Provide only the number of lines in the data below that contain the word "regulator".

========

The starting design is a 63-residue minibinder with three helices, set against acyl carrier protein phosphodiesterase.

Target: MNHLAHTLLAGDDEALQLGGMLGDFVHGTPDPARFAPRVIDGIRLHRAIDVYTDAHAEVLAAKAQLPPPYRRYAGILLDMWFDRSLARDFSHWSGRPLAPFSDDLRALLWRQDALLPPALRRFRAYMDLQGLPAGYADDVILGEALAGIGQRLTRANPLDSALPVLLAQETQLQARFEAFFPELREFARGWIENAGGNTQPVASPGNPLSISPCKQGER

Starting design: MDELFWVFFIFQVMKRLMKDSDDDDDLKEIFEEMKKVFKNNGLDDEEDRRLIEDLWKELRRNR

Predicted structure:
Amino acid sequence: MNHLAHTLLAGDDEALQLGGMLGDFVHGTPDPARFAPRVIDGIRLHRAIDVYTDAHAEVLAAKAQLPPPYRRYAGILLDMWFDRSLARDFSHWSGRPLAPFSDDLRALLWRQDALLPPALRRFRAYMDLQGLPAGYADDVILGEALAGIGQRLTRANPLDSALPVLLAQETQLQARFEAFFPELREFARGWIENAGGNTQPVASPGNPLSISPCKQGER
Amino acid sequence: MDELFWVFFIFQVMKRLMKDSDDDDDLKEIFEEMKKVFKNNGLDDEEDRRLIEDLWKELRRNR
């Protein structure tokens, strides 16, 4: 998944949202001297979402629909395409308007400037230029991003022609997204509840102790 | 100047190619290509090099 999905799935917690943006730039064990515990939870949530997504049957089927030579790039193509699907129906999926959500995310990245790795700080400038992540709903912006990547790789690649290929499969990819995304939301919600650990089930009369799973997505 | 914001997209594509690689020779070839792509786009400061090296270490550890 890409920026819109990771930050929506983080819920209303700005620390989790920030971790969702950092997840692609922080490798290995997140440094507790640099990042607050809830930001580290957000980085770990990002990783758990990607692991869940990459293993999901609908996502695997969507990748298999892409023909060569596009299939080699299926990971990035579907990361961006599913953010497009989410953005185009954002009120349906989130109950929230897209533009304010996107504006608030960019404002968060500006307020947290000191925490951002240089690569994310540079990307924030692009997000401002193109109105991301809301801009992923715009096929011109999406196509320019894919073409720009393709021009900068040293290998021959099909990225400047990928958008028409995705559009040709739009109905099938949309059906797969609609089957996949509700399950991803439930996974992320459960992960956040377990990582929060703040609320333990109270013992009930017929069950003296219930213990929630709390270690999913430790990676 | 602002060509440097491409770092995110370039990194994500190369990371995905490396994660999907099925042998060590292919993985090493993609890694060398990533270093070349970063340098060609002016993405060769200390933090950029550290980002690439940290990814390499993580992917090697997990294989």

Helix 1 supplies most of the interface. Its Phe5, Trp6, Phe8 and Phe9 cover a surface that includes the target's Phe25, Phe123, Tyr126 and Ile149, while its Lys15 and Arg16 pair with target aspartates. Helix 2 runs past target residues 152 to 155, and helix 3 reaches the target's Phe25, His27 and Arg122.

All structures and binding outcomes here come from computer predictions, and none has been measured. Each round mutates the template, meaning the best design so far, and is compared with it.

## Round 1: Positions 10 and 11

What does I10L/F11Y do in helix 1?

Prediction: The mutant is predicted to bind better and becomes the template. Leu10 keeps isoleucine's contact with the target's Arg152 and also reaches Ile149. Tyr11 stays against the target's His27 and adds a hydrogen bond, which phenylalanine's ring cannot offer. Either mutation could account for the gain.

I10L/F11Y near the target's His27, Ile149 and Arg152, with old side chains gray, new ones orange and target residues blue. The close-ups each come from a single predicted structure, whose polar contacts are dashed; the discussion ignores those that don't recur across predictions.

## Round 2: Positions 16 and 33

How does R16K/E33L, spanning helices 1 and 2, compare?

========

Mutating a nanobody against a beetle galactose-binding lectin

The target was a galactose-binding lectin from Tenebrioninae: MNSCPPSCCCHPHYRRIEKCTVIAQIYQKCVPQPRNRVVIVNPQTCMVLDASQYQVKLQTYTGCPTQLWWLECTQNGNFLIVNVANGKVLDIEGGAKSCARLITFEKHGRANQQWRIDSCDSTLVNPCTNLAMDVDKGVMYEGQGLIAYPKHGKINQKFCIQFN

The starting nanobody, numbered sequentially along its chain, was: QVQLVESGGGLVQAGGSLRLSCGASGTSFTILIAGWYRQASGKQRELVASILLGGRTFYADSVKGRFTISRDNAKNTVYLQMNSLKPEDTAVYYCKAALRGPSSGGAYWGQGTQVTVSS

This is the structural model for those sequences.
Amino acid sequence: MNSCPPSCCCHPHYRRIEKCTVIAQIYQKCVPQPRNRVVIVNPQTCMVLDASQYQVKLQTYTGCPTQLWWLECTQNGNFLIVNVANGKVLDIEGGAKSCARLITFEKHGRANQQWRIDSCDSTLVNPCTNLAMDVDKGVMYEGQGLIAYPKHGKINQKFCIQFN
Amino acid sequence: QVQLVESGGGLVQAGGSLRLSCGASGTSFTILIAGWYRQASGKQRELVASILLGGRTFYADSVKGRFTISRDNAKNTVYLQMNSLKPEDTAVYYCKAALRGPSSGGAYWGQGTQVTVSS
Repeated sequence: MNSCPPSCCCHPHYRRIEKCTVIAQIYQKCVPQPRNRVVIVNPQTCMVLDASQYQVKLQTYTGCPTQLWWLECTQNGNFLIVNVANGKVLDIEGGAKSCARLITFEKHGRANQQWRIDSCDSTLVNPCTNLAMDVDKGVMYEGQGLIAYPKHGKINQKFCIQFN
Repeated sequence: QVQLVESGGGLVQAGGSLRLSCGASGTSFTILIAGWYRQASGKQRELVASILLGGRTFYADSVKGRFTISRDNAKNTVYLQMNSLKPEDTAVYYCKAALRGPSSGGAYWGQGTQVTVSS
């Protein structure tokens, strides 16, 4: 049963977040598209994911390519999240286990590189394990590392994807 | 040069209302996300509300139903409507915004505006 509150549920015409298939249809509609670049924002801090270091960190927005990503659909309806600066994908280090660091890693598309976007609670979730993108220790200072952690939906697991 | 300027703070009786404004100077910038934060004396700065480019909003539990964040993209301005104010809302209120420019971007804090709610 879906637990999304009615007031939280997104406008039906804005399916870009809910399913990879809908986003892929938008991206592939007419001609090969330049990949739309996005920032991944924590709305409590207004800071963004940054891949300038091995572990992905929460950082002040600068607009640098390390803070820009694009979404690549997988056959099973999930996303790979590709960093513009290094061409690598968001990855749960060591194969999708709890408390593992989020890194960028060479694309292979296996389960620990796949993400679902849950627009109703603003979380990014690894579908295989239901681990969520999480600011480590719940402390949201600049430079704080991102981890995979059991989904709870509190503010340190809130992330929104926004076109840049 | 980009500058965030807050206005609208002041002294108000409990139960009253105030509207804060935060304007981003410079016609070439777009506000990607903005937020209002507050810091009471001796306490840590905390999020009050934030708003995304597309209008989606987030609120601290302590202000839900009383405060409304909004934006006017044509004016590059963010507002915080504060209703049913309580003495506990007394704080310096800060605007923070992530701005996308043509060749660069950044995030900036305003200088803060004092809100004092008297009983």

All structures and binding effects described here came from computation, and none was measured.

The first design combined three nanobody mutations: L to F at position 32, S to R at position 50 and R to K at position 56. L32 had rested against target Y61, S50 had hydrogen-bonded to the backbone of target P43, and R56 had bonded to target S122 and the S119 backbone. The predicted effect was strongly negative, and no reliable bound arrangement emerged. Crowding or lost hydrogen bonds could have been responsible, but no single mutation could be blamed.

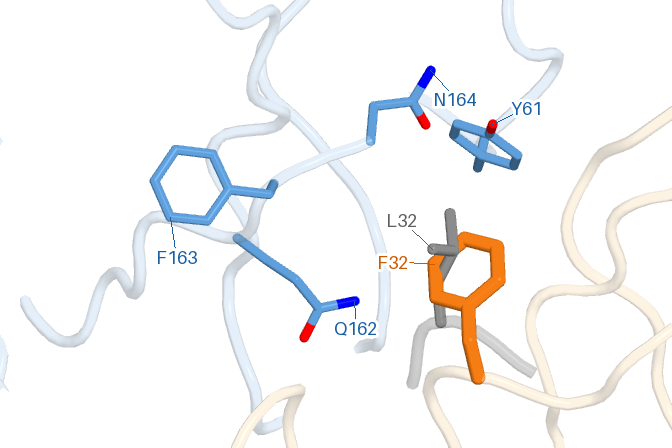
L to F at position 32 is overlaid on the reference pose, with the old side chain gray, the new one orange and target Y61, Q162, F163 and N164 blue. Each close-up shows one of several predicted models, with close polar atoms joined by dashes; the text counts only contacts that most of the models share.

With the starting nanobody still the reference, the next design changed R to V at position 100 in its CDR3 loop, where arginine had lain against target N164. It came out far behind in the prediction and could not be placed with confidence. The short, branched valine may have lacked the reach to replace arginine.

========

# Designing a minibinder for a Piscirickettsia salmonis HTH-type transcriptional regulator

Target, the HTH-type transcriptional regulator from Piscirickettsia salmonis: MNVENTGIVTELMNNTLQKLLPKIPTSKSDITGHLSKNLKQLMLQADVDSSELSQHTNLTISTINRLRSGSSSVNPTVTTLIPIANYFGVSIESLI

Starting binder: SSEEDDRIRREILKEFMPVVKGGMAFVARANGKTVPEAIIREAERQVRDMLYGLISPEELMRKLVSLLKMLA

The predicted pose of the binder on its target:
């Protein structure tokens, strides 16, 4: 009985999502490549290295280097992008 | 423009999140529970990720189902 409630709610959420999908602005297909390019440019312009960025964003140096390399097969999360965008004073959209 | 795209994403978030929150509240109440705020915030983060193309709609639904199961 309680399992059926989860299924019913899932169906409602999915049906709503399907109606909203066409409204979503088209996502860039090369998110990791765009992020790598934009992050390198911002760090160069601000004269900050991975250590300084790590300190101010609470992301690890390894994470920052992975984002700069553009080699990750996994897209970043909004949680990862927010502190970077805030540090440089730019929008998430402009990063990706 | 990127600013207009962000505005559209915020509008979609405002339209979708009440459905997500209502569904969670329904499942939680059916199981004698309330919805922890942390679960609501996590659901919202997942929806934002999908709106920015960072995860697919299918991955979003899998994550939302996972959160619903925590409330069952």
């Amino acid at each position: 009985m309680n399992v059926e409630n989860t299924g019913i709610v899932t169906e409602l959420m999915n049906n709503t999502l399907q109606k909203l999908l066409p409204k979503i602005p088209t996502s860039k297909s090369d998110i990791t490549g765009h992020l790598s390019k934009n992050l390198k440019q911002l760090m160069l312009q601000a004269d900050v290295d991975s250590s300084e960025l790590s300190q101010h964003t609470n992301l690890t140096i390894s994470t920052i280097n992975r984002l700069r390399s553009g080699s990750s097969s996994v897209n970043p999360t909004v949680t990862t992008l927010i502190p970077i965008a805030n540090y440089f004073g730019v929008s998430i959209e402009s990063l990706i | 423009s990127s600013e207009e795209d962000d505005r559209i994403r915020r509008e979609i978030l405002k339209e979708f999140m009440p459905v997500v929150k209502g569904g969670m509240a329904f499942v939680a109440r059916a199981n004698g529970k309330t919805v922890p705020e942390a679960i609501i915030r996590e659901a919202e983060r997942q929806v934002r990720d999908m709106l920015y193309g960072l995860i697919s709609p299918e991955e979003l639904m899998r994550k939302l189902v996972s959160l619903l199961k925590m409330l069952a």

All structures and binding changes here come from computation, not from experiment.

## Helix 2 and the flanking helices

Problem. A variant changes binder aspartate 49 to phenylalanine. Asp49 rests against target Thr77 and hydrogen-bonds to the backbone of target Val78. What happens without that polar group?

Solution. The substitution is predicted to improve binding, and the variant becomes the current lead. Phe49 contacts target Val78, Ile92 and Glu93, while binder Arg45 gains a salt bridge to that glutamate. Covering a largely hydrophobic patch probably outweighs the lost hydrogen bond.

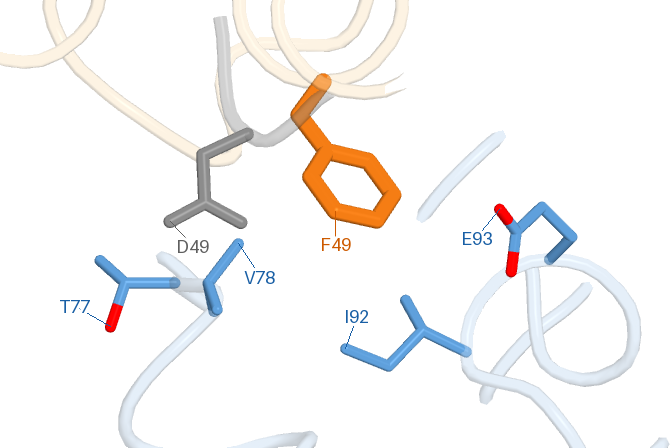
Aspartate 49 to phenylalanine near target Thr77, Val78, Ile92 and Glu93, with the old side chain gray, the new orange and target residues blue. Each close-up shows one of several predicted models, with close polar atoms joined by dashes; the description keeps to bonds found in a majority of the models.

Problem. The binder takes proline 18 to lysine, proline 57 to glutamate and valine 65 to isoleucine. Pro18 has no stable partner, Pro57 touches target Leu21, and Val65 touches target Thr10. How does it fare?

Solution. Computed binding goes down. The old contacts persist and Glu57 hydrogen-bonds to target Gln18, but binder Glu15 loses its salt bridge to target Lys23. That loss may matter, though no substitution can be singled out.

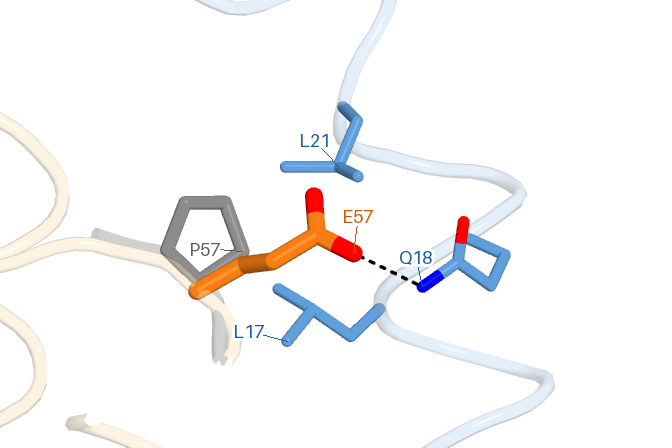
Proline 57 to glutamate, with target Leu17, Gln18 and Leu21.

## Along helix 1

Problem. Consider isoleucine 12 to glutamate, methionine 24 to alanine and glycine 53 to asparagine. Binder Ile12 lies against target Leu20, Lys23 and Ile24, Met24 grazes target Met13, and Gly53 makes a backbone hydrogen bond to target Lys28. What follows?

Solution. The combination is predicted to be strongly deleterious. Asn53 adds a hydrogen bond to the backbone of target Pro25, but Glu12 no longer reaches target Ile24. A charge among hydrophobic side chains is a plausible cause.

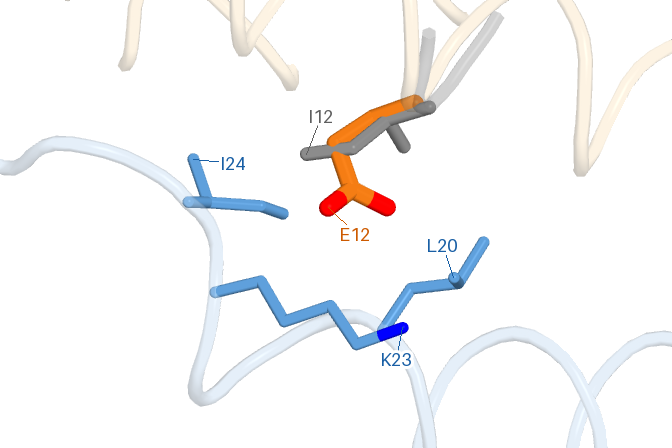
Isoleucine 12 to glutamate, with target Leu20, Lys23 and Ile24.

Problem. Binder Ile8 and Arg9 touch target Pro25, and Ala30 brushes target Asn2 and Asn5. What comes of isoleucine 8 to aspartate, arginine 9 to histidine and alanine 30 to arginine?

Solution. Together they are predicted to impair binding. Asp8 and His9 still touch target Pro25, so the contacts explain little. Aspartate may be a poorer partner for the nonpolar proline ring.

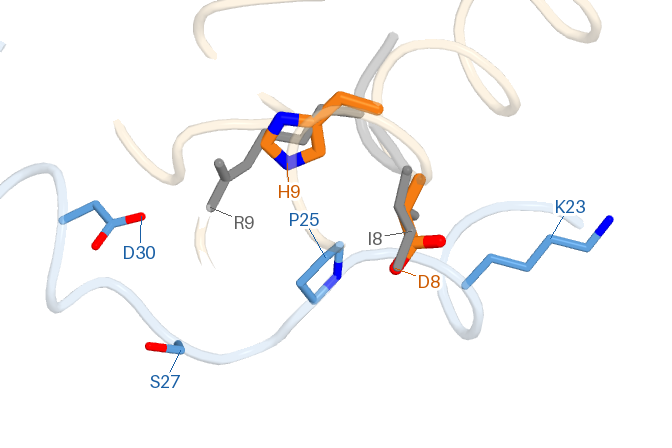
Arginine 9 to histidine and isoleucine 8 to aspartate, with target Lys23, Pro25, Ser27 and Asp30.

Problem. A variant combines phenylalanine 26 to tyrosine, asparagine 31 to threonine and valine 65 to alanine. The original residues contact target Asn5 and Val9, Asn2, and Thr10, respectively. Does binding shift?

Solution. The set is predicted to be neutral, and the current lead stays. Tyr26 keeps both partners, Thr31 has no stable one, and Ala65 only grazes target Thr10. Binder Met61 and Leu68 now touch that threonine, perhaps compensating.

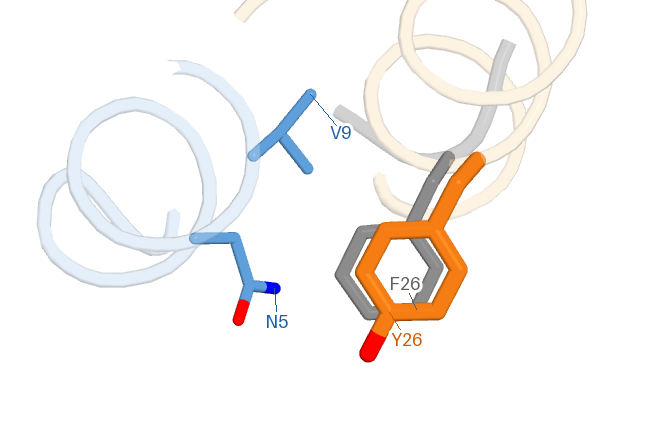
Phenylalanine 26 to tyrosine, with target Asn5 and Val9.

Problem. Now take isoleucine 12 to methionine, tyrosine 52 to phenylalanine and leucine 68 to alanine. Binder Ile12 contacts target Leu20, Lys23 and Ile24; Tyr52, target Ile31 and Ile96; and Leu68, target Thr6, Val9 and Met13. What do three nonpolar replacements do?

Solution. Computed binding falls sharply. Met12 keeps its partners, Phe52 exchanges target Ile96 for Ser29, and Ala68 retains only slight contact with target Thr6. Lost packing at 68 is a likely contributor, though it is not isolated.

========

» **THE COMPLETED TASK**:
2